Could you copy each line of the listing below that has the word "DIVLTQTPLSLPVSLGDQASISCRSSQSLLDSDGFSVYHWYLQKPGQSPKLLIYKVSNRESGVPDRFSGSGSGTDFTLKISRVEAEDLGVYFCSQRTFDLTTTFGAGTKLELK"?

►

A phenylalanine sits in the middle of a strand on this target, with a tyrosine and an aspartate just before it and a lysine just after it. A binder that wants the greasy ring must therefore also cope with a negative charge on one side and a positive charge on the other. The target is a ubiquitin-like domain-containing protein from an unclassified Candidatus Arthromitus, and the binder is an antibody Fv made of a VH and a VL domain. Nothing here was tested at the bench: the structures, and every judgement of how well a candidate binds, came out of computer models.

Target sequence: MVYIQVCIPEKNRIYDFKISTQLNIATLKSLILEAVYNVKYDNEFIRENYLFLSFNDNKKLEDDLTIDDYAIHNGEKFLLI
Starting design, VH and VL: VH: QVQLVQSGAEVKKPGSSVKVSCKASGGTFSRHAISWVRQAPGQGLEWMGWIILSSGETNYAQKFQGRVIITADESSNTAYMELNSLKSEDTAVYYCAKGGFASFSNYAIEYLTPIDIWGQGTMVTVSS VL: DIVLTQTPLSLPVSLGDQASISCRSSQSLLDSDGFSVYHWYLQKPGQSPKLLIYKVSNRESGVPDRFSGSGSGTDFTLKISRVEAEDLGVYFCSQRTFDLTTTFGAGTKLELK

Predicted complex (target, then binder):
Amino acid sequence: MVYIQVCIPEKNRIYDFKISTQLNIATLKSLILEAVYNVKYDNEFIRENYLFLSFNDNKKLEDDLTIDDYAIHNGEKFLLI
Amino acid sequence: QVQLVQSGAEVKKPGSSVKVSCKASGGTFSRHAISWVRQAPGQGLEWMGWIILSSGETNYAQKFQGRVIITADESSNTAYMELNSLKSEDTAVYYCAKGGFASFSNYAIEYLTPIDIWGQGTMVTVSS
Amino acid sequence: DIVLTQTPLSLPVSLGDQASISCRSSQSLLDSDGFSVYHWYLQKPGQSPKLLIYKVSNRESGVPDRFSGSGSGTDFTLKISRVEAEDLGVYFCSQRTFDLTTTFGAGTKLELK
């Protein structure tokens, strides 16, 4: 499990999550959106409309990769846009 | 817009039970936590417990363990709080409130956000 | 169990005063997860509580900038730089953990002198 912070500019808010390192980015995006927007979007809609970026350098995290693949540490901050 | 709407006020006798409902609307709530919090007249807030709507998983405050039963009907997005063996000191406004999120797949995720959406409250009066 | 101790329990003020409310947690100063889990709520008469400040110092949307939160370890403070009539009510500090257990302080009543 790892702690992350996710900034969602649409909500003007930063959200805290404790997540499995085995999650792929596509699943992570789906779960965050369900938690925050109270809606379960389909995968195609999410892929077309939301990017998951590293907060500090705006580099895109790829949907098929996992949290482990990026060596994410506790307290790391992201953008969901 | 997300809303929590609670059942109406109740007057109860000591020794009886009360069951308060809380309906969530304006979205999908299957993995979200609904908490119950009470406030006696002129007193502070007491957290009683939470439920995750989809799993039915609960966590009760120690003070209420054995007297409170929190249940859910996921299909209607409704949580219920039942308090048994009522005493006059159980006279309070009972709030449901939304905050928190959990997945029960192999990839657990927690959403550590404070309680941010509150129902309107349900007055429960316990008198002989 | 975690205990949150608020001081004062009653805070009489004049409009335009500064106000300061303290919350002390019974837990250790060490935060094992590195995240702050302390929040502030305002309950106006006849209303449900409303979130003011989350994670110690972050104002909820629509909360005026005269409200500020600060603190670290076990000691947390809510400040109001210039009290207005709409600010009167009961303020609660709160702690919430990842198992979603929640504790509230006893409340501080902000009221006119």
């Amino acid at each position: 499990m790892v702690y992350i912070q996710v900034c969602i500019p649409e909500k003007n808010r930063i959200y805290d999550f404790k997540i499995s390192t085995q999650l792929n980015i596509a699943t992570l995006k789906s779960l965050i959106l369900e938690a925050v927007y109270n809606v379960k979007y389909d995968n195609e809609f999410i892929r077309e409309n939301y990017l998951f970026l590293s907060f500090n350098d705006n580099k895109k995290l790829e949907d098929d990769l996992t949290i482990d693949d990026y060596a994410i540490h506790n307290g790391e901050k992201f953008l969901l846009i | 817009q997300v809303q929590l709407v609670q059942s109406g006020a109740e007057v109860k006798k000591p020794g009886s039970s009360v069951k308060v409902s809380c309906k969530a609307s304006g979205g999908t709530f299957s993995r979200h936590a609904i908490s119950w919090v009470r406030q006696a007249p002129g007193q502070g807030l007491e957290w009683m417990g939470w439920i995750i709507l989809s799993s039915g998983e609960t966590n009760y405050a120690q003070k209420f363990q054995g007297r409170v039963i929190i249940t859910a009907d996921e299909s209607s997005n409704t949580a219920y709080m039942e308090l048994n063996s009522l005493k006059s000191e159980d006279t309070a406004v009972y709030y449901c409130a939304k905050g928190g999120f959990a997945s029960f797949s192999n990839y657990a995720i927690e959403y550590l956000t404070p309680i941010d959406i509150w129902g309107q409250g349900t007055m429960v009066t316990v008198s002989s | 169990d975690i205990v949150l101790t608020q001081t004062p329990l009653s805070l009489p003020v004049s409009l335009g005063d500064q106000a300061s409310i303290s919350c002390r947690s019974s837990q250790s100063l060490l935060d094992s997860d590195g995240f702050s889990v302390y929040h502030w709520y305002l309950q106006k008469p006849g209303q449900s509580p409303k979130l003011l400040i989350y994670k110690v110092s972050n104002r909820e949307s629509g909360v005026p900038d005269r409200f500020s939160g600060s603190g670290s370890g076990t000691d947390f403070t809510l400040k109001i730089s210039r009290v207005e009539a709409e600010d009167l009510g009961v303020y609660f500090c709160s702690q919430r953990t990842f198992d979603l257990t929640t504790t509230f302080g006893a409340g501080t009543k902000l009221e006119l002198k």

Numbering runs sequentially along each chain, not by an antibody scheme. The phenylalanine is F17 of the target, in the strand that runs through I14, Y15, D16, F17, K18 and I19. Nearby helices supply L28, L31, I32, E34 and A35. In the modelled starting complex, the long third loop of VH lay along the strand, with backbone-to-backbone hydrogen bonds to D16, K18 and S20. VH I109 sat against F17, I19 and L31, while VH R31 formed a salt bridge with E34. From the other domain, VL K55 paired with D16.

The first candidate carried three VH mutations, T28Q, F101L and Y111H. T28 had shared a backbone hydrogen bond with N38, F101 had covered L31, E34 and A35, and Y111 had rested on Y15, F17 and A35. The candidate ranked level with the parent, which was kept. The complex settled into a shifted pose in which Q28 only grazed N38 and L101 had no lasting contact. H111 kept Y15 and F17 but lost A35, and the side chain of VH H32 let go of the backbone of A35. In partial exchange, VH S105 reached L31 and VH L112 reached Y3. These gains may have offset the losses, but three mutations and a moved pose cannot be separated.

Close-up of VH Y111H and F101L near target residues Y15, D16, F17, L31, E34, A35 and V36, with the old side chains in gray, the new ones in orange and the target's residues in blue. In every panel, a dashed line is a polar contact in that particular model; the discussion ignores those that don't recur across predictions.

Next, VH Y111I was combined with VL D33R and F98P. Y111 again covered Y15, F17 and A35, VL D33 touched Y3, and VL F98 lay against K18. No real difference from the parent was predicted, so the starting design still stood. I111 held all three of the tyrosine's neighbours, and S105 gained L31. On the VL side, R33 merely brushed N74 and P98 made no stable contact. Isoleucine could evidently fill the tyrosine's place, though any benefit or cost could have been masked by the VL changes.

◄

● **SOLUTION TO THE EXERCISE**:
Starting design, VH and VL: VH: QVQLVQSGAEVKKPGSSVKVSCKASGGTFSRHAISWVRQAPGQGLEWMGWIILSSGETNYAQKFQGRVIITADESSNTAYMELNSLKSEDTAVYYCAKGGFASFSNYAIEYLTPIDIWGQGTMVTVSS VL: DIVLTQTPLSLPVSLGDQASISCRSSQSLLDSDGFSVYHWYLQKPGQSPKLLIYKVSNRESGVPDRFSGSGSGTDFTLKISRVEAEDLGVYFCSQRTFDLTTTFGAGTKLELK
Amino acid sequence: DIVLTQTPLSLPVSLGDQASISCRSSQSLLDSDGFSVYHWYLQKPGQSPKLLIYKVSNRESGVPDRFSGSGSGTDFTLKISRVEAEDLGVYFCSQRTFDLTTTFGAGTKLELK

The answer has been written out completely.